§ Instructions for the task
You are asked to reproduce the listing exactly and to omit its pictures.
┄┄┄┄┄┄┄┄┄┄┄┄┄┄┄┄┄┄┄┄
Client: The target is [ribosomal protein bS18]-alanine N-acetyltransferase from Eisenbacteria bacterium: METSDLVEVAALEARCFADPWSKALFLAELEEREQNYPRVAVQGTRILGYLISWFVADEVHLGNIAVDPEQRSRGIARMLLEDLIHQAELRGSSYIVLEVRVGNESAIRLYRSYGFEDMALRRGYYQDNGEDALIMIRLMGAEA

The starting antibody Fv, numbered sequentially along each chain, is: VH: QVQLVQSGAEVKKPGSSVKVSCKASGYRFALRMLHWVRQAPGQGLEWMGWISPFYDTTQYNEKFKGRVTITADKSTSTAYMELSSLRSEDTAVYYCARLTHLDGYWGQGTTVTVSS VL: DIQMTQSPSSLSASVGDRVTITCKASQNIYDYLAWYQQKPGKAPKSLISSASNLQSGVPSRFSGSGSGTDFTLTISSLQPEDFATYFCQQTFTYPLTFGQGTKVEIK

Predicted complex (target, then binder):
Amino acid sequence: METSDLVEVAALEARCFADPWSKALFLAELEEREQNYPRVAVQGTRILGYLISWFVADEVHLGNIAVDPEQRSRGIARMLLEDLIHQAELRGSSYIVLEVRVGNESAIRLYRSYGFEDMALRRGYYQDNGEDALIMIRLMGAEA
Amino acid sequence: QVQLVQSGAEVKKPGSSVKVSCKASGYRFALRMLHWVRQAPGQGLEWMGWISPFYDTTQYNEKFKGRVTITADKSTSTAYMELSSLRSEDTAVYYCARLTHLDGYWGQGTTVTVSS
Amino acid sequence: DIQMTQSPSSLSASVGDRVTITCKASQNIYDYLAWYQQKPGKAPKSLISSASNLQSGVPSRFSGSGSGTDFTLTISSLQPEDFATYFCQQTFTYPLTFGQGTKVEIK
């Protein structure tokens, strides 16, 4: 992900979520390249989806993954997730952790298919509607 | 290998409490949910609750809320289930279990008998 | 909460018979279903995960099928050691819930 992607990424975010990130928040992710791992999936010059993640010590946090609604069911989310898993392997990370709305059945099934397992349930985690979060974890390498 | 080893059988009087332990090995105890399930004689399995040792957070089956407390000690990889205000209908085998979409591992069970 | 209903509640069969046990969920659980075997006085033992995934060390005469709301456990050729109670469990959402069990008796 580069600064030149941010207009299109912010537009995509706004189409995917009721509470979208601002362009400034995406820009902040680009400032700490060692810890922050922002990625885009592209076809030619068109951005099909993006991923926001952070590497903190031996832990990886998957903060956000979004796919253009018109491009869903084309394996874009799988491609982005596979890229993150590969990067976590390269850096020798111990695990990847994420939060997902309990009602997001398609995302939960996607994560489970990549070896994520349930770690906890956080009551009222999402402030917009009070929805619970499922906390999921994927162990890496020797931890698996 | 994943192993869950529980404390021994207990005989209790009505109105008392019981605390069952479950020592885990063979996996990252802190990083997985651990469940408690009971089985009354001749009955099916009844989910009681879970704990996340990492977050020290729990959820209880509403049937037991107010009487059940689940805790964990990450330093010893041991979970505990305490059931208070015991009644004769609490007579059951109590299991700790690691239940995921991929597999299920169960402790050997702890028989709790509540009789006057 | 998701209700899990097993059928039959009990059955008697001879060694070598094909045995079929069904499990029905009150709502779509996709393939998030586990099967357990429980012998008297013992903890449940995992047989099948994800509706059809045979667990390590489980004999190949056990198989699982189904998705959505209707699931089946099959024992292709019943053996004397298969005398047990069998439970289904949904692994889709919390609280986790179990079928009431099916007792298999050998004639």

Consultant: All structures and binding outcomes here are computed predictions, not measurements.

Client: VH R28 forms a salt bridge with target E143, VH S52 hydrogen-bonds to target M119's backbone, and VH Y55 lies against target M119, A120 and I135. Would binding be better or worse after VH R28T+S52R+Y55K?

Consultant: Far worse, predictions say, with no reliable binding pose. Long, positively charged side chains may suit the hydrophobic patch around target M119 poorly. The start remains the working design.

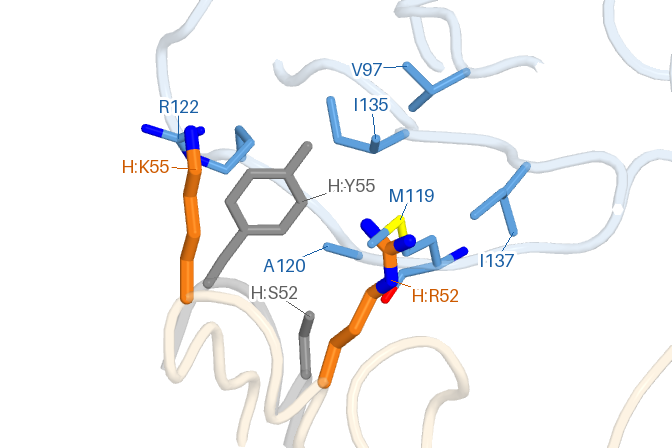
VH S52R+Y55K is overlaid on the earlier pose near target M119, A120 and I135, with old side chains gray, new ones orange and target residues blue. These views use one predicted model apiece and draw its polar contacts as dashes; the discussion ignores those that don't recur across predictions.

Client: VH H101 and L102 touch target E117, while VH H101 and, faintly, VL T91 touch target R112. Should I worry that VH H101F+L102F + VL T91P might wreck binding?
┄┄┄┄┄┄┄┄┄┄┄┄┄┄┄┄┄┄┄┄
§ Task response
Client: The target is [ribosomal protein bS18]-alanine N-acetyltransferase from Eisenbacteria bacterium: METSDLVEVAALEARCFADPWSKALFLAELEEREQNYPRVAVQGTRILGYLISWFVADEVHLGNIAVDPEQRSRGIARMLLEDLIHQAELRGSSYIVLEVRVGNESAIRLYRSYGFEDMALRRGYYQDNGEDALIMIRLMGAEA

The starting antibody Fv, numbered sequentially along each chain, is: VH: QVQLVQSGAEVKKPGSSVKVSCKASGYRFALRMLHWVRQAPGQGLEWMGWISPFYDTTQYNEKFKGRVTITADKSTSTAYMELSSLRSEDTAVYYCARLTHLDGYWGQGTTVTVSS VL: DIQMTQSPSSLSASVGDRVTITCKASQNIYDYLAWYQQKPGKAPKSLISSASNLQSGVPSRFSGSGSGTDFTLTISSLQPEDFATYFCQQTFTYPLTFGQGTKVEIK

Predicted complex (target, then binder):
Amino acid sequence: METSDLVEVAALEARCFADPWSKALFLAELEEREQNYPRVAVQGTRILGYLISWFVADEVHLGNIAVDPEQRSRGIARMLLEDLIHQAELRGSSYIVLEVRVGNESAIRLYRSYGFEDMALRRGYYQDNGEDALIMIRLMGAEA
Amino acid sequence: QVQLVQSGAEVKKPGSSVKVSCKASGYRFALRMLHWVRQAPGQGLEWMGWISPFYDTTQYNEKFKGRVTITADKSTSTAYMELSSLRSEDTAVYYCARLTHLDGYWGQGTTVTVSS
Amino acid sequence: DIQMTQSPSSLSASVGDRVTITCKASQNIYDYLAWYQQKPGKAPKSLISSASNLQSGVPSRFSGSGSGTDFTLTISSLQPEDFATYFCQQTFTYPLTFGQGTKVEIK
């Protein structure tokens, strides 16, 4: 992900979520390249989806993954997730952790298919509607 | 290998409490949910609750809320289930279990008998 | 909460018979279903995960099928050691819930 992607990424975010990130928040992710791992999936010059993640010590946090609604069911989310898993392997990370709305059945099934397992349930985690979060974890390498 | 080893059988009087332990090995105890399930004689399995040792957070089956407390000690990889205000209908085998979409591992069970 | 209903509640069969046990969920659980075997006085033992995934060390005469709301456990050729109670469990959402069990008796 580069600064030149941010207009299109912010537009995509706004189409995917009721509470979208601002362009400034995406820009902040680009400032700490060692810890922050922002990625885009592209076809030619068109951005099909993006991923926001952070590497903190031996832990990886998957903060956000979004796919253009018109491009869903084309394996874009799988491609982005596979890229993150590969990067976590390269850096020798111990695990990847994420939060997902309990009602997001398609995302939960996607994560489970990549070896994520349930770690906890956080009551009222999402402030917009009070929805619970499922906390999921994927162990890496020797931890698996 | 994943192993869950529980404390021994207990005989209790009505109105008392019981605390069952479950020592885990063979996996990252802190990083997985651990469940408690009971089985009354001749009955099916009844989910009681879970704990996340990492977050020290729990959820209880509403049937037991107010009487059940689940805790964990990450330093010893041991979970505990305490059931208070015991009644004769609490007579059951109590299991700790690691239940995921991929597999299920169960402790050997702890028989709790509540009789006057 | 998701209700899990097993059928039959009990059955008697001879060694070598094909045995079929069904499990029905009150709502779509996709393939998030586990099967357990429980012998008297013992903890449940995992047989099948994800509706059809045979667990390590489980004999190949056990198989699982189904998705959505209707699931089946099959024992292709019943053996004397298969005398047990069998439970289904949904692994889709919390609280986790179990079928009431099916007792298999050998004639």

Consultant: All structures and binding outcomes here are computed predictions, not measurements.

Client: VH R28 forms a salt bridge with target E143, VH S52 hydrogen-bonds to target M119's backbone, and VH Y55 lies against target M119, A120 and I135. Would binding be better or worse after VH R28T+S52R+Y55K?

Consultant: Far worse, predictions say, with no reliable binding pose. Long, positively charged side chains may suit the hydrophobic patch around target M119 poorly. The start remains the working design.

VH S52R+Y55K is overlaid on the earlier pose near target M119, A120 and I135, with old side chains gray, new ones orange and target residues blue. These views use one predicted model apiece and draw its polar contacts as dashes; the discussion ignores those that don't recur across predictions.

Client: VH H101 and L102 touch target E117, while VH H101 and, faintly, VL T91 touch target R112. Should I worry that VH H101F+L102F + VL T91P might wreck binding?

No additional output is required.